Mozilla issues Firefox 3.6.2 early to fix critical bug

Mozilla late Monday issued an earlier-than-expected update to its Firefox browser to plug a critical vulnerability that could have allowed an attacker to remotely execute arbitrary code on an affected system.

Firefox 3.6.2 was released ahead of schedule to address the vulnerability, which Secunia classified as “highly critical,” or four out of five on its severity rating scale. Mozilla originally planned to release the update a week from today.

In its advisory, Mozilla said the vulnerability affects the Web Open Fonts Format (WOFF), a simple, compressed file format for fonts. Specifically, an integer overflow error exists in the way the WOFF decoder handles the size of tables specified in the font file, according to information about the bug provided by the US-CERT. The error could result in a buffer overflow vulnerability.
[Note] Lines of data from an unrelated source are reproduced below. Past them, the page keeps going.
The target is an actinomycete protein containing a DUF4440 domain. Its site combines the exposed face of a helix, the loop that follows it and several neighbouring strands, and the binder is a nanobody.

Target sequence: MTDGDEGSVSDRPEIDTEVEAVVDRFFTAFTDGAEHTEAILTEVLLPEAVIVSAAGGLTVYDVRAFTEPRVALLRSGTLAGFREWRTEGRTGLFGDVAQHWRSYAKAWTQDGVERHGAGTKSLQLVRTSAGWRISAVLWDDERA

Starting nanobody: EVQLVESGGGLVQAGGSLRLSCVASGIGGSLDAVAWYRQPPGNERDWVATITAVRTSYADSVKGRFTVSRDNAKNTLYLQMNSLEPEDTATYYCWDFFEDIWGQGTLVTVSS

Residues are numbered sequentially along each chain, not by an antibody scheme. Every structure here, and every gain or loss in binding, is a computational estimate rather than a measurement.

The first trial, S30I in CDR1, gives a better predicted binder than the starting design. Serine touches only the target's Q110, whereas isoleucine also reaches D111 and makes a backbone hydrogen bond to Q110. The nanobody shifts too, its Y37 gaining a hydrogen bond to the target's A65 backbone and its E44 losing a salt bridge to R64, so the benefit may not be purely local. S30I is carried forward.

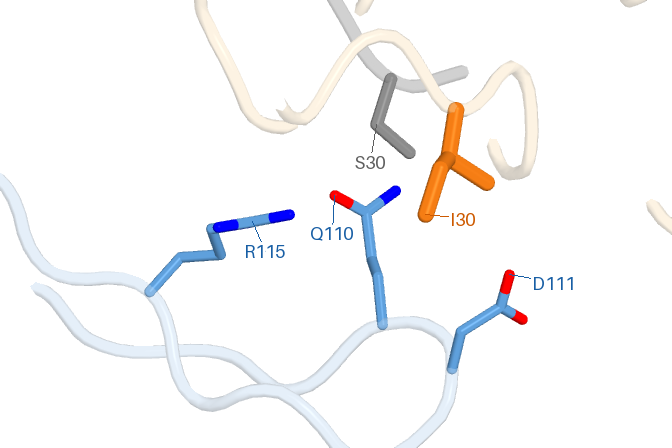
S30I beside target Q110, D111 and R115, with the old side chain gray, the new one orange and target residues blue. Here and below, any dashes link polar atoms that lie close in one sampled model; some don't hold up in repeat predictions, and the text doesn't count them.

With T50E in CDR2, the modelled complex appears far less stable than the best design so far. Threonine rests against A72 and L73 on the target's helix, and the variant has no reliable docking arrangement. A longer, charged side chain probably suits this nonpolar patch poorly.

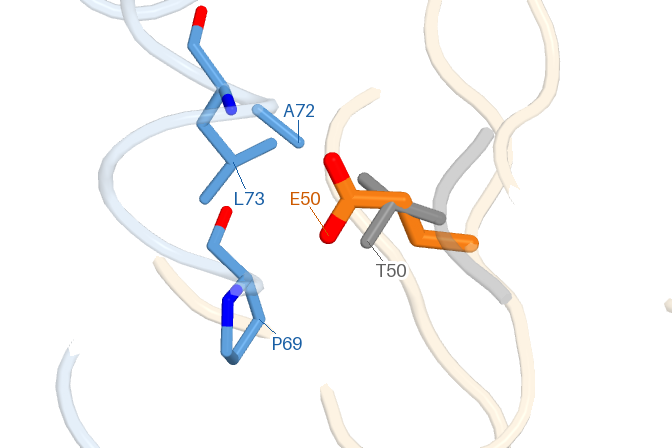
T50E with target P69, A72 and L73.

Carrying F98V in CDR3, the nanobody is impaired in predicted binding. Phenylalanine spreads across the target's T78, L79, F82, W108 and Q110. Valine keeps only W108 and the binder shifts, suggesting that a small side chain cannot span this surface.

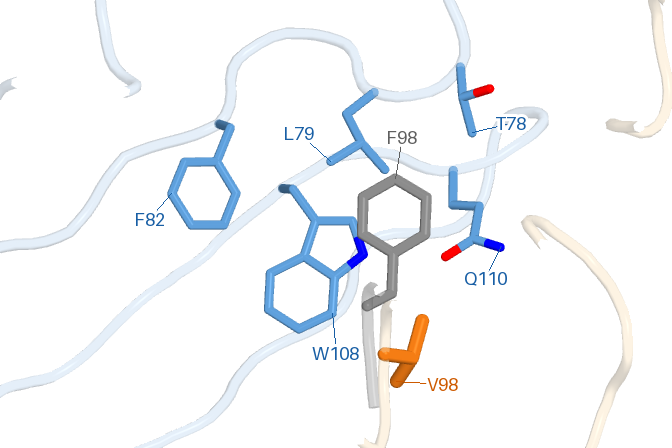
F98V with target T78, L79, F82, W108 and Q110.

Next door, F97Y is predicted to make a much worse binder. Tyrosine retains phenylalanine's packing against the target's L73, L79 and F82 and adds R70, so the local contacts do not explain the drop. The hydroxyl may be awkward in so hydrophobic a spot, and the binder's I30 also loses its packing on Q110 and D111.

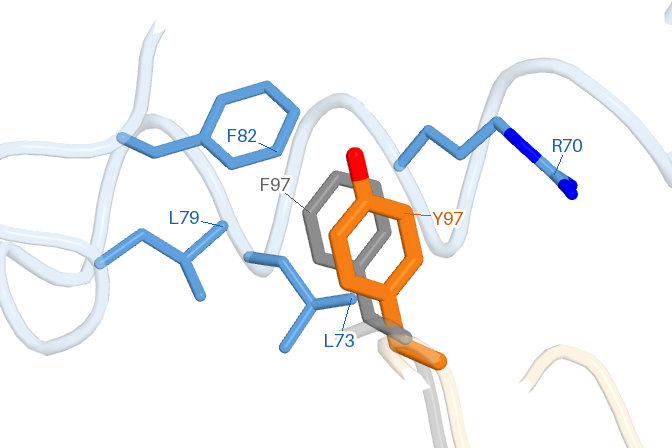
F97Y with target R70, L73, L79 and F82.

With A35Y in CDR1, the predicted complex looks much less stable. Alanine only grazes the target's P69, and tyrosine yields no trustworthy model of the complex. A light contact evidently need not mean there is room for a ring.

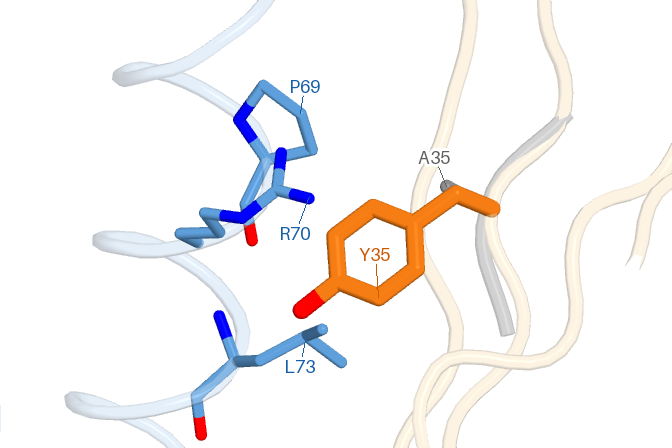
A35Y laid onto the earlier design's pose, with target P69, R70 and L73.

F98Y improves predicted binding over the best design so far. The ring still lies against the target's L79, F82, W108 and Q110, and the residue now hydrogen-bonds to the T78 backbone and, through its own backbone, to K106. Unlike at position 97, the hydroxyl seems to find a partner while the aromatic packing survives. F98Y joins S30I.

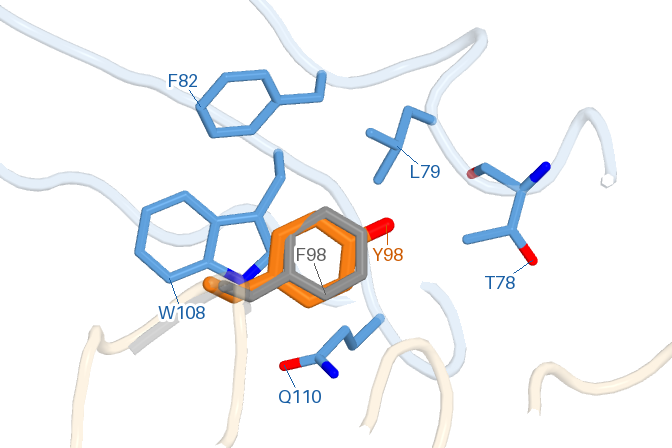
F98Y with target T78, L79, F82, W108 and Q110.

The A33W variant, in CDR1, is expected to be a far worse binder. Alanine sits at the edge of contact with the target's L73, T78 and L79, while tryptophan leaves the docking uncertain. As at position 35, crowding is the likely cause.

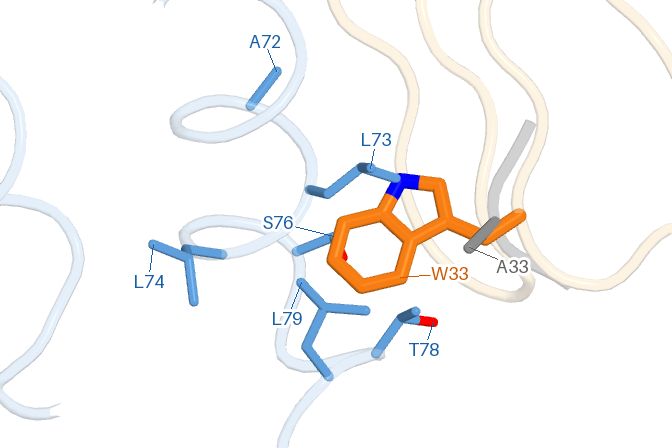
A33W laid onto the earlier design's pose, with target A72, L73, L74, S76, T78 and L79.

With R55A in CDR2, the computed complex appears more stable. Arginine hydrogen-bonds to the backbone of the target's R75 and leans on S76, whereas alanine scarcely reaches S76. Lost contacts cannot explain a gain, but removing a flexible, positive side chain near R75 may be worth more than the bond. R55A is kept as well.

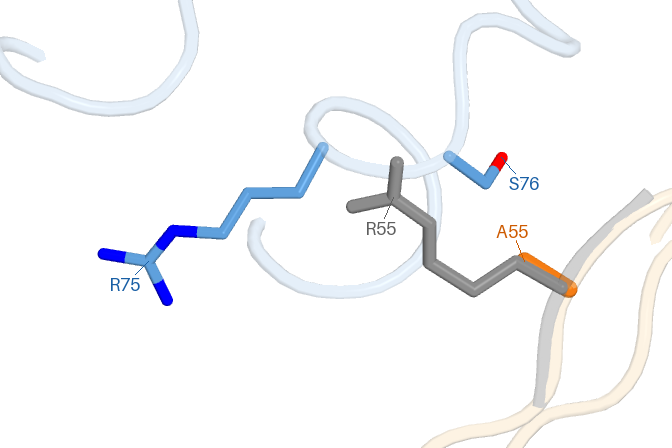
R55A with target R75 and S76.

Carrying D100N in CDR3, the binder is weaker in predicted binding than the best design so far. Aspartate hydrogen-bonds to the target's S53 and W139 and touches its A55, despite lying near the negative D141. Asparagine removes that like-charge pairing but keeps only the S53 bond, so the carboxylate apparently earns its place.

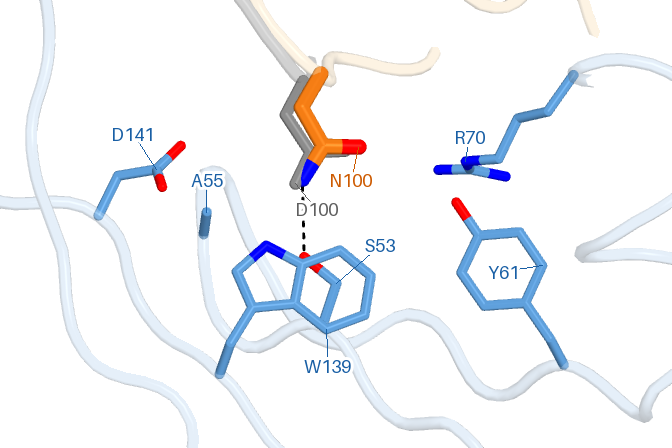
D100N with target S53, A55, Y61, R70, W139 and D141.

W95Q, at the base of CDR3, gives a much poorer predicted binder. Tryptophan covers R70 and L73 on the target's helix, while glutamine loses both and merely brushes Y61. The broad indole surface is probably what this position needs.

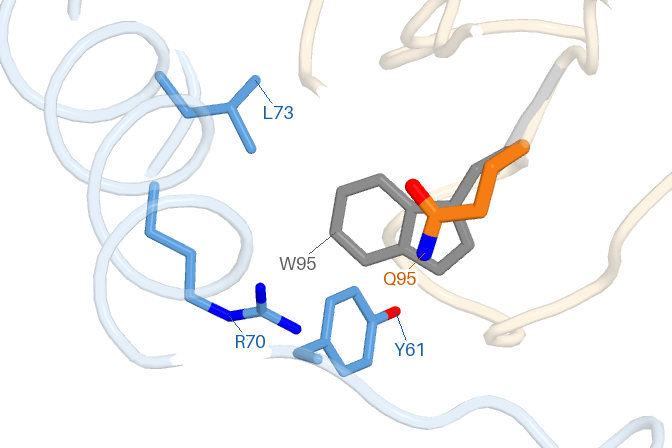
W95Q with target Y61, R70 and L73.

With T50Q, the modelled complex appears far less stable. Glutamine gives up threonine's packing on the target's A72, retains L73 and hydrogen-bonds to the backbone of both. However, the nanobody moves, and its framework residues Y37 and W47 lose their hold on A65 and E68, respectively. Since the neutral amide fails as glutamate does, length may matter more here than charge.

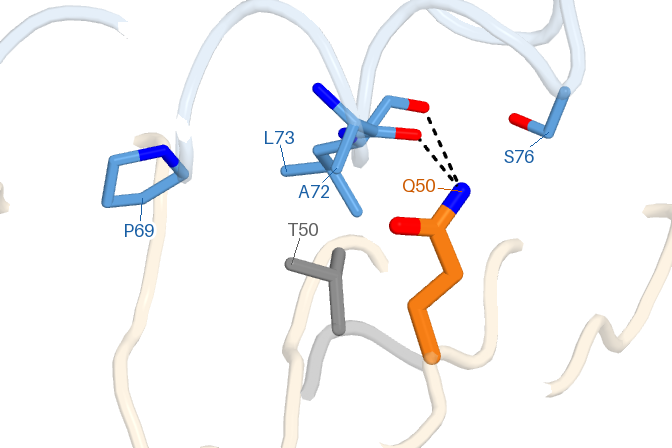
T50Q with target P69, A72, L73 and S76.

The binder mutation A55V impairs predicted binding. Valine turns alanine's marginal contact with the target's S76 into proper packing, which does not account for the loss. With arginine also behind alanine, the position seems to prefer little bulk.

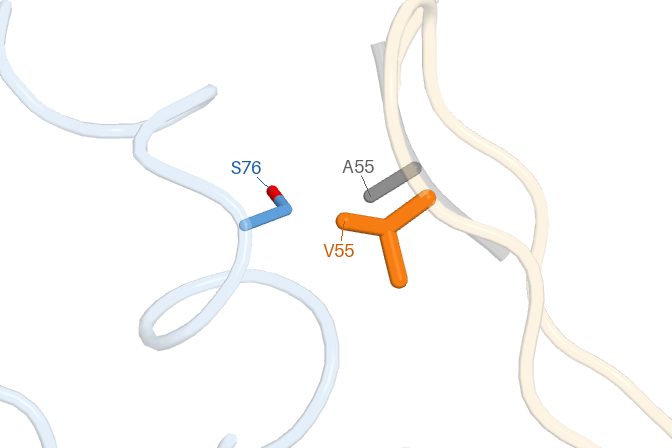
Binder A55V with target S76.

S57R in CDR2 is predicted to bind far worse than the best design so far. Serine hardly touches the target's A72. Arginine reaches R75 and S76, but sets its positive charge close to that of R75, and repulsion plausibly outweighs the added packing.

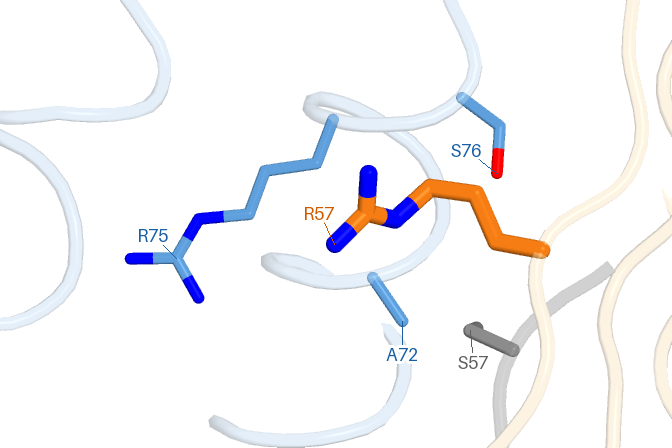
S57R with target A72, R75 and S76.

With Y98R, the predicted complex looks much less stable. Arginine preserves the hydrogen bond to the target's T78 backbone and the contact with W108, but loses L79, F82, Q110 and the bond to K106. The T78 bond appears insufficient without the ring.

“A remote attacker who is able to supply a malicious WOFF file could exploit this vulnerability,” US-CERT said in its advisory.

The vulnerability affects only Firefox 3.6, which was released in January. It was first discovered by Russian security researcher Evgeny Legerov, who is the founder of Moscow-based security research firm Intevydis.

The flaw prompted the German Computer Emergency Response Team on Friday to warn users against using Firefox until Mozilla provided a fix.